It’s simply impossible to craft and execute a successful public relations strategy without research. A good strategist will begin the process by asking a few essential questions: Which media outlets are likely to cover our story? Which journalists are likely to be adversarial? Who can I count on to be friendly? What other issues might have an impact on our story? What are our competitors doing?
One of the best tools PR strategists have at their disposal is broadcast monitoring, which is highly effective in answering these questions.
Here are three ways to use broadcast monitoring research to sharpen your strategy.
1. Stay on Top of Coverage Spikes
From the outset, strategists need to have a firm grasp on past news coverage. Understanding when and why your brand has been in the news will help you identify and evaluate emerging issues.

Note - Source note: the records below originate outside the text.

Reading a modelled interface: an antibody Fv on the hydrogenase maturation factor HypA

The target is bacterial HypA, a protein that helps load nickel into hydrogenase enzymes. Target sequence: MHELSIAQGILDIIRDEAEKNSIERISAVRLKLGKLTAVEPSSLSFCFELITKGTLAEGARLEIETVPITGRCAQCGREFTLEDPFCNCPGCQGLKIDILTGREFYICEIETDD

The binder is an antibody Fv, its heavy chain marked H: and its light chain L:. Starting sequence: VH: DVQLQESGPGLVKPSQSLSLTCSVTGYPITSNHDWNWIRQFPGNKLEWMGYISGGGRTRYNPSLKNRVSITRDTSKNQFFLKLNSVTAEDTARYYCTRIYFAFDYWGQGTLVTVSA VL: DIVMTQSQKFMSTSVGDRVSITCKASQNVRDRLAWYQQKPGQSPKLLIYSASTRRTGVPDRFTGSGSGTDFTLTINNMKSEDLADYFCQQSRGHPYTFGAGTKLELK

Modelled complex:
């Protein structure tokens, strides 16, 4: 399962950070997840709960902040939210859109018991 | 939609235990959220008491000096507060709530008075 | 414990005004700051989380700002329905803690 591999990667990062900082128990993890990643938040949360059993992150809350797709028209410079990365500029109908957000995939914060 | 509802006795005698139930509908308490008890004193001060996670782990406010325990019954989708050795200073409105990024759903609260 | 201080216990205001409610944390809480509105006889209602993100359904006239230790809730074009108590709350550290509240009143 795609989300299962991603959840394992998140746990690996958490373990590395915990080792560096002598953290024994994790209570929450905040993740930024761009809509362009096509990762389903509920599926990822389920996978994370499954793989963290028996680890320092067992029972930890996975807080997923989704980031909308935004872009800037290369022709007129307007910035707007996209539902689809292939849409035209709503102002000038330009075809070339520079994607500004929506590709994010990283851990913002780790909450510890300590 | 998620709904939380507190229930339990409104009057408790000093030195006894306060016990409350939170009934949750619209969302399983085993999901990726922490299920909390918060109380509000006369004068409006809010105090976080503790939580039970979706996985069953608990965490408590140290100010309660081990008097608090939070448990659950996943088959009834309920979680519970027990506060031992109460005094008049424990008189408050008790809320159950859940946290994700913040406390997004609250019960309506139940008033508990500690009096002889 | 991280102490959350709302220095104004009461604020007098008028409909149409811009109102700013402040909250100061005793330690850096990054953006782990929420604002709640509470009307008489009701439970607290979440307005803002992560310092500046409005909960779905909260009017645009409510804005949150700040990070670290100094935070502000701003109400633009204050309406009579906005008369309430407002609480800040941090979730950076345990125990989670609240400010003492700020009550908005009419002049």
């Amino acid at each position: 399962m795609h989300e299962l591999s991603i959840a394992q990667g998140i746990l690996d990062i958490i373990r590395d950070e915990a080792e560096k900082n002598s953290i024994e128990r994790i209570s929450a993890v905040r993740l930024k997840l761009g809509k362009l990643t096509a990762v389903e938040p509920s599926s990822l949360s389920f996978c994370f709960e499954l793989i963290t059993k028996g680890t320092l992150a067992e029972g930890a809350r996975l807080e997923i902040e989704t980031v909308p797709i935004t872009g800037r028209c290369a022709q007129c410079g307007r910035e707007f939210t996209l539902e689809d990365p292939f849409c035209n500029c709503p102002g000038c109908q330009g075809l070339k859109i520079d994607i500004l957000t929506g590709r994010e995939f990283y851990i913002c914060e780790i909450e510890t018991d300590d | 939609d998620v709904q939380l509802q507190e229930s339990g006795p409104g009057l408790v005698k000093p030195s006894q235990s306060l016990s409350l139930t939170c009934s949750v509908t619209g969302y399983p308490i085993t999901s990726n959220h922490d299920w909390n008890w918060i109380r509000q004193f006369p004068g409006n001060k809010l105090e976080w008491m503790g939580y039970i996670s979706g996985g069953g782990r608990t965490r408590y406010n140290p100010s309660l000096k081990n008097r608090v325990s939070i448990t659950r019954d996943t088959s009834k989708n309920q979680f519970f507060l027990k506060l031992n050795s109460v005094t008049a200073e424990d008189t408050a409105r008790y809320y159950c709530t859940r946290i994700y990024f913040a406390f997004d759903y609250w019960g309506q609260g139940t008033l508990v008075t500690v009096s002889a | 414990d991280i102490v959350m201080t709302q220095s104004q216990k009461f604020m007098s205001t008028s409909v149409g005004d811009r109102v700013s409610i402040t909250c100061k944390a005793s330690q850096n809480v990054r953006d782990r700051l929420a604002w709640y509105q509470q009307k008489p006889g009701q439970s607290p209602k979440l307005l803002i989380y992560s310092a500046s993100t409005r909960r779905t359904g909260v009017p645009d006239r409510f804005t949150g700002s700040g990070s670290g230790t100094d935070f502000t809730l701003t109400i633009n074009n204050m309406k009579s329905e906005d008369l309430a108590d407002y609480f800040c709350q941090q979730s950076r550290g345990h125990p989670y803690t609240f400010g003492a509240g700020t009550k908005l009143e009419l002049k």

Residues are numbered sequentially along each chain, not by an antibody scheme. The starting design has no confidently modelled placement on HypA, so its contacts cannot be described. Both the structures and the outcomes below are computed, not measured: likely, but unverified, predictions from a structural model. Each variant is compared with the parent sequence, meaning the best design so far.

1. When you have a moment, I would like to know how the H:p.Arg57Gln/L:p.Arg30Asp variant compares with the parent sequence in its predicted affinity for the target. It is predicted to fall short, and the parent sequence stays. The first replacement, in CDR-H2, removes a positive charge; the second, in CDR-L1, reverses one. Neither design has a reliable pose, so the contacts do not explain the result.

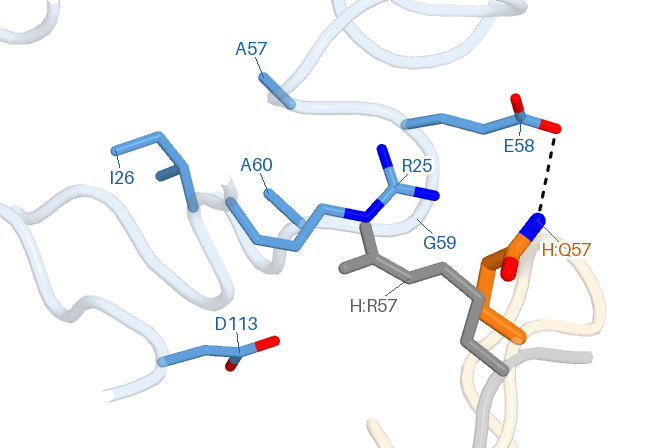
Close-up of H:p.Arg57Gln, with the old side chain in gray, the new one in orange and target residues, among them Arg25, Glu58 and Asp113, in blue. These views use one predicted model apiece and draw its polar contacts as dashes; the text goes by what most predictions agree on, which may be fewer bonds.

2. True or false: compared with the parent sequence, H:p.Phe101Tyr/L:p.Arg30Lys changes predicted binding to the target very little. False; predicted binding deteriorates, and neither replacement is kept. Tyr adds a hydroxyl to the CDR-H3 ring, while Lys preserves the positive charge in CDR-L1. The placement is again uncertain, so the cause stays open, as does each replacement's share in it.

If your brand is consistently in the news, your news coverage likely follows a standard pattern. But when that pattern is disrupted – for example, your coverage suddenly doubles overnight – you’ll need to investigate what’s behind the changes. Broadcast monitoring enables you to drill down into the coverage, discover what is driving it and determine whether you need to take action.
One brand that is routinely covered by broadcast news outlets is Netflix. Every entertainment show across the country regularly discusses the streaming service’s original programming. Segments may cover news about a season being renewed or updates on a leading actor. And while spikes and dips are normal for the brand, the brand’s coverage rose significantly on one day in late March. Digging into the specific broadcast coverage for that day, there’s evidence the spike largely was driven by news reports that the company had been throttling its content to AT&T and Verizon mobile subscribers. Of the 2,251 mentions of Netflix, more than 700 were about this topic.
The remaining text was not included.